For now all I know is I'll need probably a 9v battery, an on/off switch, a buzzer of some kind, a comparator (LT6700?).

 

You'll want to get yourself some protoboards. Here's an example. Note that there are several sizes such as 4x6, 5x7, 6x8 and so on. They'll be cheapest if you can wait for them to come from Hong Kong and a bit more if you want them faster from a U.S. supplier. As far as I know the green boards are all the same quality, so just shop on what best fits your needs.

Do you have a soldering tool? I have one of these and like it a lot. I was drawn to it in part because the replacement tips are cheap. You can spend a lot more but for my low usage I'm plenty happy with the cheap unit. I lived with even cheaper options you can pick up at the hardware store, but I don't recommend those. Get some solder to go with it. Like this. (The soldering station and solder are both available elsewhere, and you might not need that much solder but that's the kind you want, 60/40 tin:lead.)

Hmmm.... This is for kitchen use and should probably be lead free. I've never used lead-free solder in my projects so you should get someone else's advice on this.

For hookup wire, you'll want 22 gauge solid copper, insulated wire. You can buy it, but you can find it around. Good wire strippers are a must. I have one a lot like this but got one similar to this for my daughter, who says it's amazing. Don't mess with the cheapest ones like this. Been there.

 

The soldering station is something else in terms of price. I agree with the strippers. T-strippers also work.

If you have never soldered before, tin/lead might be good for a prototype. 60/40 was the standard solder until Surface Mount showed up. Then 63/37 works much better for SMT parts. Why? Because it melts and solidifies at the same point.
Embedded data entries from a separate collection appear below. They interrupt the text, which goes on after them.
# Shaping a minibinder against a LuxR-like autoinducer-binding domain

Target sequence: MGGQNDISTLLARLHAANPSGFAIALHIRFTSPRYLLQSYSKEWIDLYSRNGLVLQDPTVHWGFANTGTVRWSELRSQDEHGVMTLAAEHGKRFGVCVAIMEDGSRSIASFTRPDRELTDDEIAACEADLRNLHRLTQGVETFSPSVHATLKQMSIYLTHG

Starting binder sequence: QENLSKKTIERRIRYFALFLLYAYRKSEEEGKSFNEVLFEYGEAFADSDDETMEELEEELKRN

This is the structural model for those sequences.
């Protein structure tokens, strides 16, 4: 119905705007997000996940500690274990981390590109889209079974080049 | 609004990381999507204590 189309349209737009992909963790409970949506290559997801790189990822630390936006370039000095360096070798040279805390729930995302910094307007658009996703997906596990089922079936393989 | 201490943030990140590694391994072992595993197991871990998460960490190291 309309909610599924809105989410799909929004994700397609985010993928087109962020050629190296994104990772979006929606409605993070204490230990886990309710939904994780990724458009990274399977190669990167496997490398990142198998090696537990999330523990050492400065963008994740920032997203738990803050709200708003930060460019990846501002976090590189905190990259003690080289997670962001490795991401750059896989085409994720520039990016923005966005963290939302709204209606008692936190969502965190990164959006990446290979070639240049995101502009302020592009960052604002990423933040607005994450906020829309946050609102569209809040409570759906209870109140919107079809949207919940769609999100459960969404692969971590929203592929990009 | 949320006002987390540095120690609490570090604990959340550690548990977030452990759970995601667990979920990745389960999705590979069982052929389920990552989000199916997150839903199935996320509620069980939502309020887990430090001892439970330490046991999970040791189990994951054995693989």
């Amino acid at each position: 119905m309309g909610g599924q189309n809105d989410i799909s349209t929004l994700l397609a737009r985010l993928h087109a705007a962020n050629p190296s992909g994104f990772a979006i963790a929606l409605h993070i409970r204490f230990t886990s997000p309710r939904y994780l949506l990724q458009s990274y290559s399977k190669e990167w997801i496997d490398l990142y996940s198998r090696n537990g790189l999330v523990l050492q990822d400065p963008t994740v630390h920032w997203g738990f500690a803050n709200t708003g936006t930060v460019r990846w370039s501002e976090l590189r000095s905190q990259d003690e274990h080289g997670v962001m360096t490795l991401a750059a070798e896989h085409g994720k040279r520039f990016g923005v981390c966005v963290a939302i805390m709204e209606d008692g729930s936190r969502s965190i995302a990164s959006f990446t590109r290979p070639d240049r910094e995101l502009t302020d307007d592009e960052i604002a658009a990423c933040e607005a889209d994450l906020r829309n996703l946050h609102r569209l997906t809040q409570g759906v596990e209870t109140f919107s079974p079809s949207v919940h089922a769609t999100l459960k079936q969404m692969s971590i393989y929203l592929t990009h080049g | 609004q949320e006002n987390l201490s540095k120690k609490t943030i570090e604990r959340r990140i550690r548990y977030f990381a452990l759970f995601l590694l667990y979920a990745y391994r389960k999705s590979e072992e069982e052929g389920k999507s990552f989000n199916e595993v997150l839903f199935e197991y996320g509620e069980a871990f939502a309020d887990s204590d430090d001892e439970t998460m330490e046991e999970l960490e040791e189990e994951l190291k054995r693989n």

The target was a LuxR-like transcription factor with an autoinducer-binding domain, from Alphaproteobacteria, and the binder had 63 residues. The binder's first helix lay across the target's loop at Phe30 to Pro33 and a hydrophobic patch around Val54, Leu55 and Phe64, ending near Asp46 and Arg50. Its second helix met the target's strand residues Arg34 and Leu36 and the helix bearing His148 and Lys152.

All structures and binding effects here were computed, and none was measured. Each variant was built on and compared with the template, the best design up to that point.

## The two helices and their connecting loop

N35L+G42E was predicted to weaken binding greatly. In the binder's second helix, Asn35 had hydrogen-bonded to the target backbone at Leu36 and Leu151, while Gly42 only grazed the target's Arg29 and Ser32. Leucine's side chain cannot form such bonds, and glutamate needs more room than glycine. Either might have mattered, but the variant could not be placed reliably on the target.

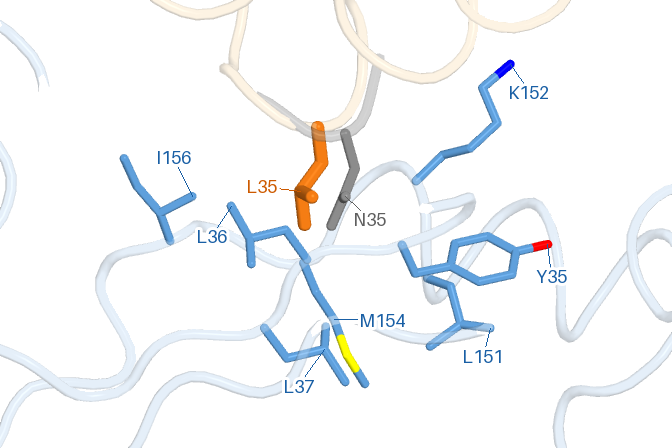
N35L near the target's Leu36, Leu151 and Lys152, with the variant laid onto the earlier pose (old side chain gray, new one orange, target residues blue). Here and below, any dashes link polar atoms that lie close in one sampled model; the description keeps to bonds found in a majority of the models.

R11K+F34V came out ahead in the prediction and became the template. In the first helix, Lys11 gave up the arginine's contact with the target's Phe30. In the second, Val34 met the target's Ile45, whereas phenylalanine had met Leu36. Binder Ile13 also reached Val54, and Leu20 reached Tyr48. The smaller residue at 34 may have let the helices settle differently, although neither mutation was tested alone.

You might end up using Sn96. Sn96 is relatively hard to work with. The tin/bismith alloys are nice low-melting point alloys. I would not use them in a final product/

A solderless breadboard such as https://www.amazon.com/BB400-Solderless-Plug-BreadBoard-tie-points/dp/B0040Z1ERO MIGHT be worthwhile.

In any event, surface mount will continue being the norm. For breadboarding, www.proto-advantage.com does well in making SMT to DIP adapters and will solder a digikey part # on their board for a small fee.